On ne dit pas comment faire son CO, parce que, malheureusement, on n'a pas de solution. Il n'y a pas de technique[1] pour que ça se passe bien. En particulier, si ça se passe déjà mal, on a pas de solution pour que ça s'améliore. Plus précisément, il y a peut-être des techniques qui, statistiquement, font que ça se passe mieux avec tel méthode que tel autre méthode, mais on ne les connaît pas. J'ignore même comment un scientifique, en science humaine, ferait pour quantifier ces techniques. Bon, on peut conseiller de dire au parent de voir Contact, une association de familles de LGBT. On peut leur dire que parfois, ça se passe bien. Mais ça va pas très loin.

On peut aussi dire que certain-e-s, même si ils/elles ont du couper les ponts avec (une partie de) leurs familles, déclarent s'être créé une nouvelle famille, au MAG ou ailleurs. Mais c'est assez négatif. Ou plutôt, c'est positif du point de vue de quelqu'un déjà dans une situation très négative. Mais de la part de quelqu'un qui ignore comment le CO se passera, c'est très négatif.

En fait, la réponse cohérente de quelqu'un qui veut/doit rester avec sa famille, s'il/elle suppose la famille homophobe, c'est de cacher la part de son identité qui serait rejeté. Sauf que c'est très dur d'être caché. Personnellement, il me serait contre-intuitif de conseiller ça à quelqu'un. Je dirai même que «tu dois rester cacher» est un ordre tellement mal vu que des gens pourraient probablement nous qualifier d'homophobe - pas forcément à tort - si on conseillait ça. Ce n'est que récemment que j'ai compris ce qui, selon moi, était la moins pire réponse à apporter. Je répète ce que j'ai déjà écrit, et que j'ai récemment dit à un-e élève. On n'a pas de réponse. On ne te dis pas que tu dois le dire ou le taire. On te dit juste qu'il y a des risques, et que c'est à toi de décider si, pour toi, ça vaut le coup de les prendre ou pas, par rapport à ce que ça peut t'apporter.

Certains élèves comprennent cette dernière phrase.
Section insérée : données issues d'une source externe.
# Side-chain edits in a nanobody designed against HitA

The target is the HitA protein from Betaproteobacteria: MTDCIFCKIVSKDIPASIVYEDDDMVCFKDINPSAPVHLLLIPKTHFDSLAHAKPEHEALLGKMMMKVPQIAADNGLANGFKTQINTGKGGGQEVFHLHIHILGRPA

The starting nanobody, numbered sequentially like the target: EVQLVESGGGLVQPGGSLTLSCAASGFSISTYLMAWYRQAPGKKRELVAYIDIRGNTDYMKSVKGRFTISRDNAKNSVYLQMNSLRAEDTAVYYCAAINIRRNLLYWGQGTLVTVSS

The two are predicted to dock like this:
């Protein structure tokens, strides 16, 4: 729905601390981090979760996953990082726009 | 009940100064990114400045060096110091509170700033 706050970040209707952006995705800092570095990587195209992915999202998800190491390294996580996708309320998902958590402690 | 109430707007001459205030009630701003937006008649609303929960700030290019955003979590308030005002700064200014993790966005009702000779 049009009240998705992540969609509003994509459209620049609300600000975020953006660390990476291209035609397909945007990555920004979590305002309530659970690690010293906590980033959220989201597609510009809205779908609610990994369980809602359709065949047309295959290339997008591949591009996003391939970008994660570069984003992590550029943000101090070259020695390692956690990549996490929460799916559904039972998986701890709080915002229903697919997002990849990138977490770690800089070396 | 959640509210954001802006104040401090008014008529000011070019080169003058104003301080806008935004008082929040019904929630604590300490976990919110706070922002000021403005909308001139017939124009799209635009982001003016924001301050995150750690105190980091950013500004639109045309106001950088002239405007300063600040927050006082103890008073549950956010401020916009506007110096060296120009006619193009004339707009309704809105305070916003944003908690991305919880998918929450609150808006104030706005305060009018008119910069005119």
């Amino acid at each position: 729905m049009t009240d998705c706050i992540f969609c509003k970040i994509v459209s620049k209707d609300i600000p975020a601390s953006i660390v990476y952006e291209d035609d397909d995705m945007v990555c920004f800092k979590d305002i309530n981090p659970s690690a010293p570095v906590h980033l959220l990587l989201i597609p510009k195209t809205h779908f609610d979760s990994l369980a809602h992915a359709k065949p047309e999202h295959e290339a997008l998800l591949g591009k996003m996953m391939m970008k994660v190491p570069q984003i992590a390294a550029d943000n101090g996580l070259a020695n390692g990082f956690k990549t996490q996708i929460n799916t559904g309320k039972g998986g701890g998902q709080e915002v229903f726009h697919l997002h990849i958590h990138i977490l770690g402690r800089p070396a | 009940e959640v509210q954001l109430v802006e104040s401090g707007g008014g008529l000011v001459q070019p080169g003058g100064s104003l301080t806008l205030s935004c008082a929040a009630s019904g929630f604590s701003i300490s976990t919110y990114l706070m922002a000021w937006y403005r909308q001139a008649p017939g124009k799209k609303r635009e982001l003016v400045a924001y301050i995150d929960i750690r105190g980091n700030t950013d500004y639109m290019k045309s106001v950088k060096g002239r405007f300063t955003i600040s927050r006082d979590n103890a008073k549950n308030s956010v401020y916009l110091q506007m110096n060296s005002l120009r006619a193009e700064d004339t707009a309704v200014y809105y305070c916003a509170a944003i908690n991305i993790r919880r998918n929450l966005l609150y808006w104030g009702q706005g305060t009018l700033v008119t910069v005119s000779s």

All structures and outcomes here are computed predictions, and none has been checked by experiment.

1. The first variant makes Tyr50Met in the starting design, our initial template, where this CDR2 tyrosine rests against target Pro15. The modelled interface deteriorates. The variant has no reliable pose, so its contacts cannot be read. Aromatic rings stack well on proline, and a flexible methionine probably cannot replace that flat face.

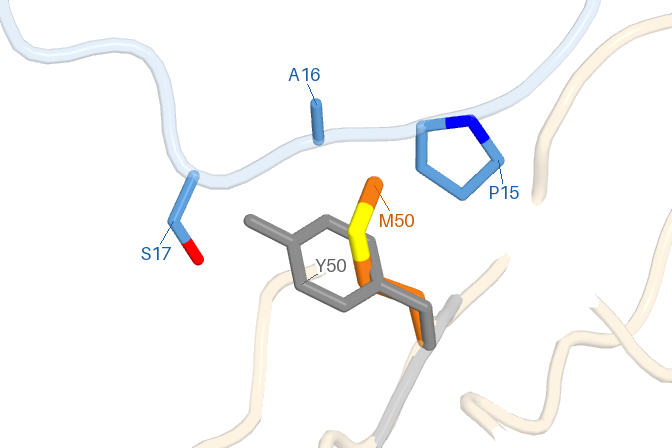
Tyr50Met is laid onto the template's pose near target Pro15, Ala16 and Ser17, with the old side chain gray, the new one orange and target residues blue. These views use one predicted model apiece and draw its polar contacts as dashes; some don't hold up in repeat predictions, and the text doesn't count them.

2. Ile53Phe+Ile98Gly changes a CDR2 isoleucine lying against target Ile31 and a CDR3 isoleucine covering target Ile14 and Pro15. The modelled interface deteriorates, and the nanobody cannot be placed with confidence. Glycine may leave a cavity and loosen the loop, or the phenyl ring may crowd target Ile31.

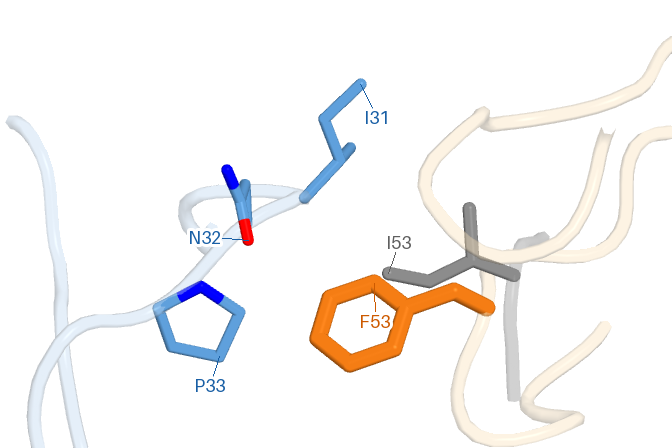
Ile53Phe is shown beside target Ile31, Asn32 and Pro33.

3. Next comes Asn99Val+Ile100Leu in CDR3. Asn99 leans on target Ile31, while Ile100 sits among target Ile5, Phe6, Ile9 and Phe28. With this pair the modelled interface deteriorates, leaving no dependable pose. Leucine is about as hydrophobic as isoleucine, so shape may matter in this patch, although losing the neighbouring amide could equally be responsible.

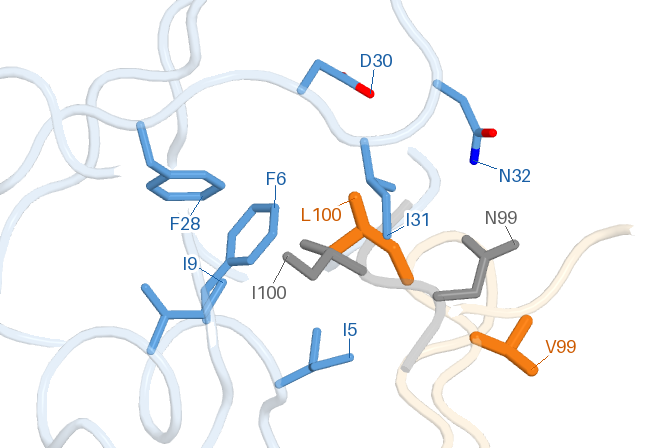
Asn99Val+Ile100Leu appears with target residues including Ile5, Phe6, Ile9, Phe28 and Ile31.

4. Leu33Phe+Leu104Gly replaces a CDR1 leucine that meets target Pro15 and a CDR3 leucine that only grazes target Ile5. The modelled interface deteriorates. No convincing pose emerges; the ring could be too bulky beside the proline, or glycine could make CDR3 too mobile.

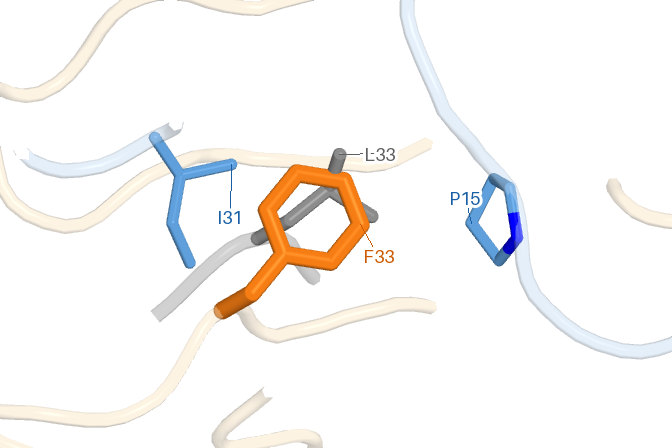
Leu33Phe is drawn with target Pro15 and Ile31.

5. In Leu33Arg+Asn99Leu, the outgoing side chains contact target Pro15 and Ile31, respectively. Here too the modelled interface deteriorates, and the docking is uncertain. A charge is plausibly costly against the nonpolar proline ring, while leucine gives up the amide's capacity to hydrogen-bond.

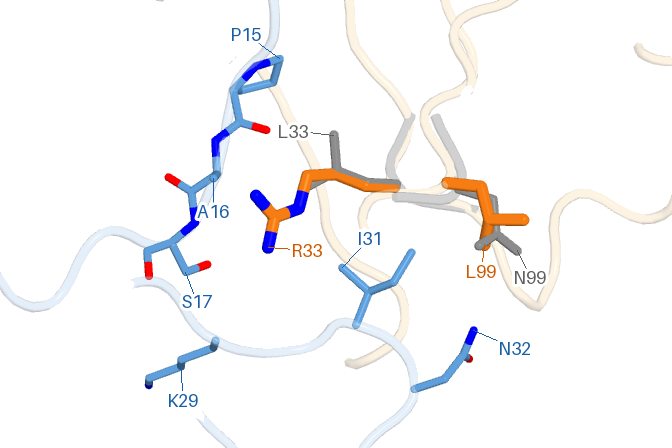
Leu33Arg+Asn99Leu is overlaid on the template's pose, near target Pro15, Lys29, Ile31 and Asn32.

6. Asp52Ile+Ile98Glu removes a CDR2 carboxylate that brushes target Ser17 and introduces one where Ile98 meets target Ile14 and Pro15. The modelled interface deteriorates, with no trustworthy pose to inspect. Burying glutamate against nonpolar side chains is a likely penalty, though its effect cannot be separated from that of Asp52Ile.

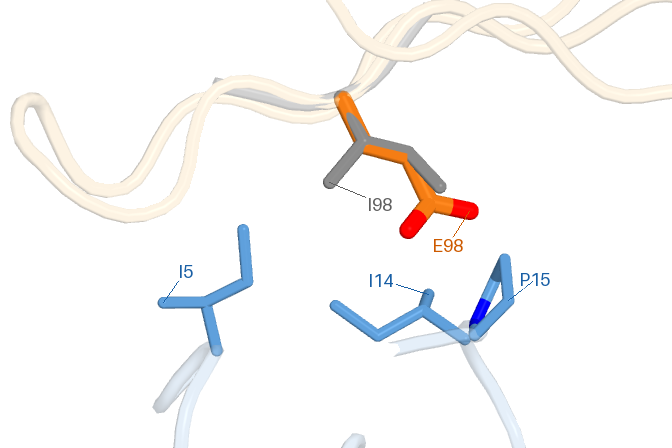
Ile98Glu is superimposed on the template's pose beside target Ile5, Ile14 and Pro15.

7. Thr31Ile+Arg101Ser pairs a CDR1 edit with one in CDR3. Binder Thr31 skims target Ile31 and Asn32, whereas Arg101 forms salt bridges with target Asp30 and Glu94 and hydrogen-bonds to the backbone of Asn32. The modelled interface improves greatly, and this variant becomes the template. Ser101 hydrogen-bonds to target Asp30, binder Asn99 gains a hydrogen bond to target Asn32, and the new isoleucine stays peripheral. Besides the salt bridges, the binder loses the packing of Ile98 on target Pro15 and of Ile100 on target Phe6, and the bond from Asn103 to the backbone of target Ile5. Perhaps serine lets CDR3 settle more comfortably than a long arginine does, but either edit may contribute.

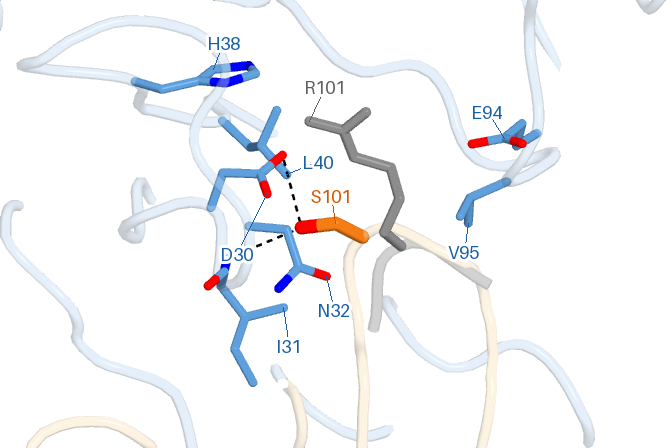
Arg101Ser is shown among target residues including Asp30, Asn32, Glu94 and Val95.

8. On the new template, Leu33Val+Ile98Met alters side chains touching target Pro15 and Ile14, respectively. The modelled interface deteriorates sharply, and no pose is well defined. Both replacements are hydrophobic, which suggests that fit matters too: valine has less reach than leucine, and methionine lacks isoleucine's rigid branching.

Je ne suis pas sûr que tous les élèves à qui on s'adresse ait assez de maturité pour la comprendre. Malheureusement, c'est quand même à lui/elle de faire son choix, puisque maturité ou pas, c'est pas ce qui empêche un parent de mal traiter son enfant.

Alors, comment on fait

Malgré tout ce que j'ai dit plus haut, je pense que la question reste pertinente. Il faudrait probablement en discuter entre intervenants. Je propose ici quelques pistes de réflexions en vrac. Une liste des méthodes les plus classiques.
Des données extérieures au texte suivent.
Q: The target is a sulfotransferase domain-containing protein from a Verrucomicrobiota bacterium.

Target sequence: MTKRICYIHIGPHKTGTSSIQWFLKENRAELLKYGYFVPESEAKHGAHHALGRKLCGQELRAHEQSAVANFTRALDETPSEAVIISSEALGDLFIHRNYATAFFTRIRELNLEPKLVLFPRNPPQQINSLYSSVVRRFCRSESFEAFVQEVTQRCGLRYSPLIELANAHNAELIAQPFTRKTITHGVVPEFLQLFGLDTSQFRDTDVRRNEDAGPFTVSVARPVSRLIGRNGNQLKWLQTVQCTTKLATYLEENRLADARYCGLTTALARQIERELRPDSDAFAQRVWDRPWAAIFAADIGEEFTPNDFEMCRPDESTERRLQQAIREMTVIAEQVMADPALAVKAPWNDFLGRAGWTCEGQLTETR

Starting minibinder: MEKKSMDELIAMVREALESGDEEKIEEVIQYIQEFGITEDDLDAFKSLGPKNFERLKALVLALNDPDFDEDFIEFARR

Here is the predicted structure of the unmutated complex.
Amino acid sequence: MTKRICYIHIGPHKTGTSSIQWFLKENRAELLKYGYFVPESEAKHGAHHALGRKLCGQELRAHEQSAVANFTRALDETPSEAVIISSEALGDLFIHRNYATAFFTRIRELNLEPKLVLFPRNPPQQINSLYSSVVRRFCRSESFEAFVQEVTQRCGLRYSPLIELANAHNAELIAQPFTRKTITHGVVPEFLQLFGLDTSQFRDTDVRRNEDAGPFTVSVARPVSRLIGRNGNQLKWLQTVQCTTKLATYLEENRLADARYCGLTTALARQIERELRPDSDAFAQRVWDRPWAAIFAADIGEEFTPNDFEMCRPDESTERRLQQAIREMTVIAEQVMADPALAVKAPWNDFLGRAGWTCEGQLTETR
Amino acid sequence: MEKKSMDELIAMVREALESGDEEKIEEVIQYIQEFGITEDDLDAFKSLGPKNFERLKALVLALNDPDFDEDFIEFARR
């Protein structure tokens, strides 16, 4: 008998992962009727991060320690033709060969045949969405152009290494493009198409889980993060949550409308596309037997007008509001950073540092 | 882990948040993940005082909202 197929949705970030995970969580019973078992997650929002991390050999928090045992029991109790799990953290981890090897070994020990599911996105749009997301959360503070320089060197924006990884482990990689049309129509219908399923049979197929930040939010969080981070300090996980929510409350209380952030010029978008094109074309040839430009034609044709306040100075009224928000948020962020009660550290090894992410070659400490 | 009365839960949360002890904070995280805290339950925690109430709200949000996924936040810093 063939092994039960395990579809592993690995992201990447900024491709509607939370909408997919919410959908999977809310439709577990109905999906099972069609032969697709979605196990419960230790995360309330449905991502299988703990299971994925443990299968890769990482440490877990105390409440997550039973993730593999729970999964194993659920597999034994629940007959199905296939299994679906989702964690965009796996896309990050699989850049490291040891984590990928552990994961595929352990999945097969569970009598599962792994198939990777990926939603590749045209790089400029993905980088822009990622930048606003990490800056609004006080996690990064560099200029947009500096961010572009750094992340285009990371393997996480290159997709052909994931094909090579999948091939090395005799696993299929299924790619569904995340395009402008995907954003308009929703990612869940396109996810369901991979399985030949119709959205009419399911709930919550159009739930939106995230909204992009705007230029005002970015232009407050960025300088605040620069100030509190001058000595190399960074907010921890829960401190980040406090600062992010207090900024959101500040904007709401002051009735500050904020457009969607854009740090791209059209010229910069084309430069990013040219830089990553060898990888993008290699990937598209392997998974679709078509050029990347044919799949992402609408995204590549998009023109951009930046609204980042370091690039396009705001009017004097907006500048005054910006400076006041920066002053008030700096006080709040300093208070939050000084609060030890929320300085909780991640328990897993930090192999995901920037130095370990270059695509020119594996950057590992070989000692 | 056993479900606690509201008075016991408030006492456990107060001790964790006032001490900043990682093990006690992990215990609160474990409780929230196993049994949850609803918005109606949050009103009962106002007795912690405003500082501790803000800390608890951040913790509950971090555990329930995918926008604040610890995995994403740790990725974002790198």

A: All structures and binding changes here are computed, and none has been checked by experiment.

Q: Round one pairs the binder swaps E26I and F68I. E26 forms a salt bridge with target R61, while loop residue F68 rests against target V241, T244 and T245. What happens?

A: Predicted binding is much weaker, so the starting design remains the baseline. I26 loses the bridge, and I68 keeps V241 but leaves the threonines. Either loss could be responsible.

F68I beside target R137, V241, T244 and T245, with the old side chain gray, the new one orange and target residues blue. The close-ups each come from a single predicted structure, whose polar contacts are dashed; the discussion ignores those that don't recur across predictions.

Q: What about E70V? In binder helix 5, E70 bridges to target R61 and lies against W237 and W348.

  • D'abord, déterminer quel est ton but. Est-ce simplement que tout le monde sache que tu es LGB ou T ? Indiquer aux autres homo/bi que tu l'es, et donc qu'ils peuvent te draguer ? Pouvoir tenir la main de ton/ta copain/ine en public sans surprendre les gens ? Demander aux gens de te parler avec le prénom/genre qui te conviens ?
  • En fonction du premier point, déterminer qui doit être au courant ? Et aussi à qui ces gens là le répéteront, car ça reste rarement un secret.
  • Déterminer aussi quels sont les conséquences probables. Histoire d'anticiper, prévoir un plan B si ça se passe mal.
  • Déterminer la manière de le dire ? Certain-e-s font une annonce à leur classes, d'autres portent un arc-en-ciel et attendent qu'on leur disent pourquoi. D'autres encore - c'est mon cas - en parlent comme si ce n'était pas un sujet important. Et vont directement agir comme si tout le monde savait qu'on était potentiellement LGBT[2]. Et directement dire que tel personne, de notre genre, nous plait. Ou parler de soit du genre désiré, même si ça va surprendre des gens.

Notes

[1] J'ai eu envie d'écrire: pas d'algorithme.

[2] Honnêtement, je connais très mal le sujet T, ou NB, donc je ne sais pas à quel point ce propos est pertinent.